Scritto da Francesca Polici   
Venerdì 22 Febbraio 2013 12:07

viva la libertàTitolo originale: Viva la libertà

Regia: Roberto Andò

Cast: Toni Servillo, Valerio Mastandrea, Valeria Bruni Tedeschi

Musiche: Marco Betta

Produzione: Italia, 2013viva la libertà1

Genere: Drammatico

Durata: 94 minuti

Trailer

viva la libertà2

 

Regia:

Interpretazione:

Sceneggiatura:

Musica: viva la libertà3

Giudizio:

 

Trama

Enrico Olivieri (Toni Servillo), segretario del principale partito d'opposizione del governo, sprofonda in una crisi interiore. In seguito a una contestazione di una donna, al congresso del partito, decide di fuggire per prendersi un po' di tempo e riflettere. Andrea (Valerio Mastandrea), suo amico e stretto collaboratore, per evitare scandali pubblici decide di rivolgersi al fratello gemello di Enrico, appena uscito da una clinica psichiatrica. Quest'ultimo accetterà di prendere il posto del segretario durante la sua assenza.

Recensione

Vincitore del Premio Campiello, Il trono vuoto arriva sul grande schermo. Uno straordinario Roberto Andò mette a nudo con estrema destrezza uno sfondo politico di un'Italia divisa e stanca, in bilico fra speranza e disillusione. Distante dal cinedirigenzialismo provocatorio e “rivoluzionario”, la pellicola rivela però nell'interpretazione attoriale delle assonanze con il protagonista indiscusso del cinema politico italiano, Gian Maria Volontè. Privo di alcun intento moralista e istruttivo, Viva la libertà offre uno sguardo riflessivo sullo scenario politico italiano. La storia del fallimento di Enrico Olivieri ricorda con verosimiglianza il fallimento del centro sinistra di Walter Veltroni, rappresentante di un progetto politico in cui furono riposte innumerevoli speranze, deluse poi da quella parte politica che si è lasciata corrompere dalla frenesia e dall'isteria sociale. Attraverso l'escamotage narrativo del fratello gemello, Andò mostra come, ripartendo dalla cultura e dall'essenza più primordiale della politica, si possa uscire da quel baratro nero il cui fondo pare essere sempre più profondo. Con le poesie di Brecht e l'eredità storica di Enrico Berlinguer, la Sinistra può tornare nelle piazze, fra la gente comune, facendo rinascere in essa quel sentimento passionale verso la politica. Politica, nel senso più antico e vero del termine: “occuparsi della cosa pubblica”, mostrandone soprattutto ai giovani l'aspetto più meraviglioso, con il fascino che solo l'essenza, l'amore e la verità possono restituire.
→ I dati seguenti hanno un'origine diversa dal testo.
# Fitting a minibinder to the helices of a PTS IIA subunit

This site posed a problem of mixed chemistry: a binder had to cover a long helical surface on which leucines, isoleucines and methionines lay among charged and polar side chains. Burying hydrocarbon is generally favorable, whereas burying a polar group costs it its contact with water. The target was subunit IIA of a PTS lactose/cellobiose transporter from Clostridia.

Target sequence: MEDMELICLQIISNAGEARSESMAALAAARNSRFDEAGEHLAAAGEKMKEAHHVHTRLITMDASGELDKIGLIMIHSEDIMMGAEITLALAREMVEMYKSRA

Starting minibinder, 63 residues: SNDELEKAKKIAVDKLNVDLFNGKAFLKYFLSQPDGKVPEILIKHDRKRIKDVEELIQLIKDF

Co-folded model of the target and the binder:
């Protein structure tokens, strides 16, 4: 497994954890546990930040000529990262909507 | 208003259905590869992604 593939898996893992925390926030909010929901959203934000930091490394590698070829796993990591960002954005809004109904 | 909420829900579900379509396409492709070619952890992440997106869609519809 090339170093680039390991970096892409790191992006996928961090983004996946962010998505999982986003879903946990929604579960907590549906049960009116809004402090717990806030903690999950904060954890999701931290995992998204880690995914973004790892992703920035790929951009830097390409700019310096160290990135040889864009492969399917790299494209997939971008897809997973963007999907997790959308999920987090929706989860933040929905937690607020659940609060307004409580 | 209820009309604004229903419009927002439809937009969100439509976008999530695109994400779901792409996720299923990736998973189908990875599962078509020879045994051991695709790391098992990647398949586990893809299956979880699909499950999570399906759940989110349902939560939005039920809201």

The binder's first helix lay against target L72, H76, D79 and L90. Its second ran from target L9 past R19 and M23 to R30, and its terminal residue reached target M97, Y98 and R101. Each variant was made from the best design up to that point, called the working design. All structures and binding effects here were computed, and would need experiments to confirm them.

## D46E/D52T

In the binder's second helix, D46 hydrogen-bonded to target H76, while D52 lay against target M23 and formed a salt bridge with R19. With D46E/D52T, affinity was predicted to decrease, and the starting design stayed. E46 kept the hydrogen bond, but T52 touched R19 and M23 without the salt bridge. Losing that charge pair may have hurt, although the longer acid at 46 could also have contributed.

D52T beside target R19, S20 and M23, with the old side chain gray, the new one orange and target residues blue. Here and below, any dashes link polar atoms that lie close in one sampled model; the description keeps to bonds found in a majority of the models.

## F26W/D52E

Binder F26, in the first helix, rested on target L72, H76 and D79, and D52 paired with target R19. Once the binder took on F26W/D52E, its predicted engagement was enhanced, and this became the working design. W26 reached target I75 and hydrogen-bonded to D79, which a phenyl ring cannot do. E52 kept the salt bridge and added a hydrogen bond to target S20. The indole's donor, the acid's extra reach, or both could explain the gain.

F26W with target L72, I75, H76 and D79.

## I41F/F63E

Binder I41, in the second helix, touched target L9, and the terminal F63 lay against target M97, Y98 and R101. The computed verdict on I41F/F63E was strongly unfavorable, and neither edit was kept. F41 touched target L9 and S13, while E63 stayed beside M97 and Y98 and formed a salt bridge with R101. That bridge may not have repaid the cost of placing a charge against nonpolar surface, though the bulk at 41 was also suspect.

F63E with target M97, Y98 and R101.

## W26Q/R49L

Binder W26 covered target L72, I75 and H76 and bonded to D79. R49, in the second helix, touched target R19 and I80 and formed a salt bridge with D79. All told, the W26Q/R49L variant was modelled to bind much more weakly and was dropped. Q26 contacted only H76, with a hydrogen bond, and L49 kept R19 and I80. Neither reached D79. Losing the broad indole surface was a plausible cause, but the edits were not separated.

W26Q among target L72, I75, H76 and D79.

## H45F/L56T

Andò mostra senza giudicare il lato più umano di quella classe dirigente che ha ormai perduto ogni contatto con la sua “base”: il popolo. In un periodo storico alquanto delicato, in cui i cittadini si mostrano sempre più indifferenti e distanti da una politica becera e qualunquista, il film acquista una valenza sociale rilevante. Pare quasi si voglia suggerire a coloro che hanno fallito nel progetto di ripartire dalla cultura e dal contatto umano, donando dignità a un Paese che l'ha ormai perduta. Una pellicola che restituisce un barlume di luce e speranza a quel popolo reso cieco dall'indifferenza e la disillusione.

viva la libertà4

La poesia recitata da Giovanni Ernani nel film è di Bertold Brecht: “A chi esita”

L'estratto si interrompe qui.